A documentary for British children presents an inaccurate and oversimplified image of India.
Awerness-raising videos made for Western consumption are better not seen or shown in India. Though they strive hard to be politically correct, oversimplification and factual inaccuracies inevitably creep in. Neighbours -- The Life and Times of Yesudas Kemel, an educational package prepared for schools by ACTIONAID UK, a non-governmental organisation, is a case in point. Neighbours is the sort of film meant to provide development education to children in affluent societies. It informs children about India and Indian society by documenting a day in the life of a teenager in Anand Gram in Delhi.
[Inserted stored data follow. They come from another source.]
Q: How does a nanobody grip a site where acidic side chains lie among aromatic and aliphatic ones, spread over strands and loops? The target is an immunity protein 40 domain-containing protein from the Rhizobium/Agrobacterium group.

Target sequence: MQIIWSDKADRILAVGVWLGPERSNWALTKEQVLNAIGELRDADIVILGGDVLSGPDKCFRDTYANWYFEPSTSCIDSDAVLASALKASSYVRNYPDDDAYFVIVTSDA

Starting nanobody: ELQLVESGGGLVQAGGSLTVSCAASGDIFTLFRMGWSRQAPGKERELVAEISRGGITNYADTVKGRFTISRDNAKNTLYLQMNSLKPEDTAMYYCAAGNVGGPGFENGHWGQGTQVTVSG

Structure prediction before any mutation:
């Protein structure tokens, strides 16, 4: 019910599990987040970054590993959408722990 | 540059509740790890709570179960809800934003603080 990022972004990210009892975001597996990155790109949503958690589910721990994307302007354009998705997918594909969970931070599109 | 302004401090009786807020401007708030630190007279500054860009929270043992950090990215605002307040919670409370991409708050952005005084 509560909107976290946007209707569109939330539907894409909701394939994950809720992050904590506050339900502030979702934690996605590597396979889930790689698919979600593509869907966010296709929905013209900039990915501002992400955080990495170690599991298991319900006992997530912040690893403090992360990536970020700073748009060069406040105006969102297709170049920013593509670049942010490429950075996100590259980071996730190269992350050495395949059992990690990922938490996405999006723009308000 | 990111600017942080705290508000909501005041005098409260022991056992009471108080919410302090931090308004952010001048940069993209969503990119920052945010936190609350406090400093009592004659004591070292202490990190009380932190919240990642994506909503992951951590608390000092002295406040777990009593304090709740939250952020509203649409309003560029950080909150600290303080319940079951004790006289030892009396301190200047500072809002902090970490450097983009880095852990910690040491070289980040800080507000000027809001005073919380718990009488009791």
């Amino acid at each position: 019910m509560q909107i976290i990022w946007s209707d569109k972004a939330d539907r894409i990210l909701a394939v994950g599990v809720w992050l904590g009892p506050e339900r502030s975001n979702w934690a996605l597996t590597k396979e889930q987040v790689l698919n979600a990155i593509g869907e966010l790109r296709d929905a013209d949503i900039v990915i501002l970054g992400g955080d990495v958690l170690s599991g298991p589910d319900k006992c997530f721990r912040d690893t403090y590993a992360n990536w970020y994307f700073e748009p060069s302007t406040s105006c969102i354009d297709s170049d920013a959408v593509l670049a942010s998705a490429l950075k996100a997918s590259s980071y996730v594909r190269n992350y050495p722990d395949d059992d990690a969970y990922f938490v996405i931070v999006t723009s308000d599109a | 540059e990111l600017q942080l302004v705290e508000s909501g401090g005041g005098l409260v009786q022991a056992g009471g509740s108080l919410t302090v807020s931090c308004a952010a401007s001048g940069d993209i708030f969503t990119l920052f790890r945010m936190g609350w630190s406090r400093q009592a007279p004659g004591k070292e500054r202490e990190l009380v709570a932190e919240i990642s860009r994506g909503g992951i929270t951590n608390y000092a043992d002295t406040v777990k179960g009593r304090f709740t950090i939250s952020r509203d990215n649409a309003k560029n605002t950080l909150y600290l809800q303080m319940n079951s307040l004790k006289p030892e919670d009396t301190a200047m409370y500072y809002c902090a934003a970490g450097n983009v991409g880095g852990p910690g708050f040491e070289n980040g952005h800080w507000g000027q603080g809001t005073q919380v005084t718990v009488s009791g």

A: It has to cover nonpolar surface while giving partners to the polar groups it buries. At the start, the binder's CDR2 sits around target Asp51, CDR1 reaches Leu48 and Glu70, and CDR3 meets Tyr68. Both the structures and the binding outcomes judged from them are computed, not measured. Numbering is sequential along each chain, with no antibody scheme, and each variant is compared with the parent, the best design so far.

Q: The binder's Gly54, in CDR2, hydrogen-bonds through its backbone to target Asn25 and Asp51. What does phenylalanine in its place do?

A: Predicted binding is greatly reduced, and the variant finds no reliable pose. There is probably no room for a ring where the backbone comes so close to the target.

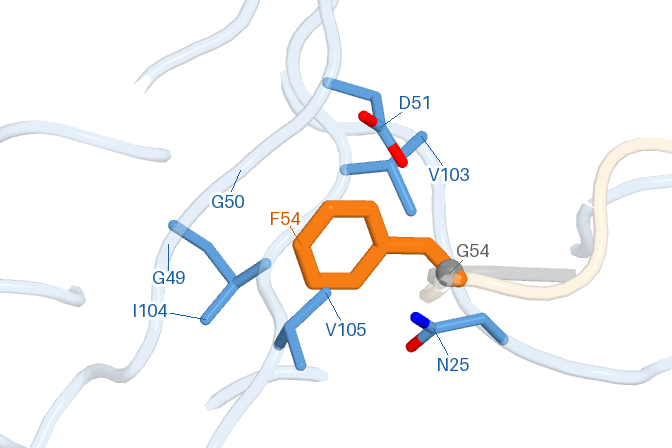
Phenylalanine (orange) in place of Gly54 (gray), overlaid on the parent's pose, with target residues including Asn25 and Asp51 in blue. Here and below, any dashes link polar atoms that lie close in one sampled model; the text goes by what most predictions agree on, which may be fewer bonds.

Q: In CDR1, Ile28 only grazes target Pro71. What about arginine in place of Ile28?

The film does not dwell on poverty but tries to show the aspirations and opportunities of ordinary people. For instance, though Anand Gram was set up to rehabilitate leprosy patients, it is as normal and productive a community as any other -- with shops, small enterprises and homes for people who are being treated for leprosy or have been cured of it. Even families who never had leprosy live there.
Then, there is an equally kitschy picture of Indian society when one of the two university students in Anand Gram describes his girlfriend: "She loves me too much and I am also loving her. I like her too much." The idea, doubtless, was to give English boys and girls some idea of how similar young people in strange, faraway Third World countries are to them.
Some of the inaccuracies are unforgivable. It is not true that "only rich families" can afford to send their children to school in India nor is it true that most schools in the country are fee-paying: fees are nominal in the vast network of government schools.
It is also an oversimplification to state that marriage among Hindus is a contract arrangement and not based on physical or emotional attachment. But then, how else would you package a complex society for schoolchildren in the West, who must be educated on how the other half lives?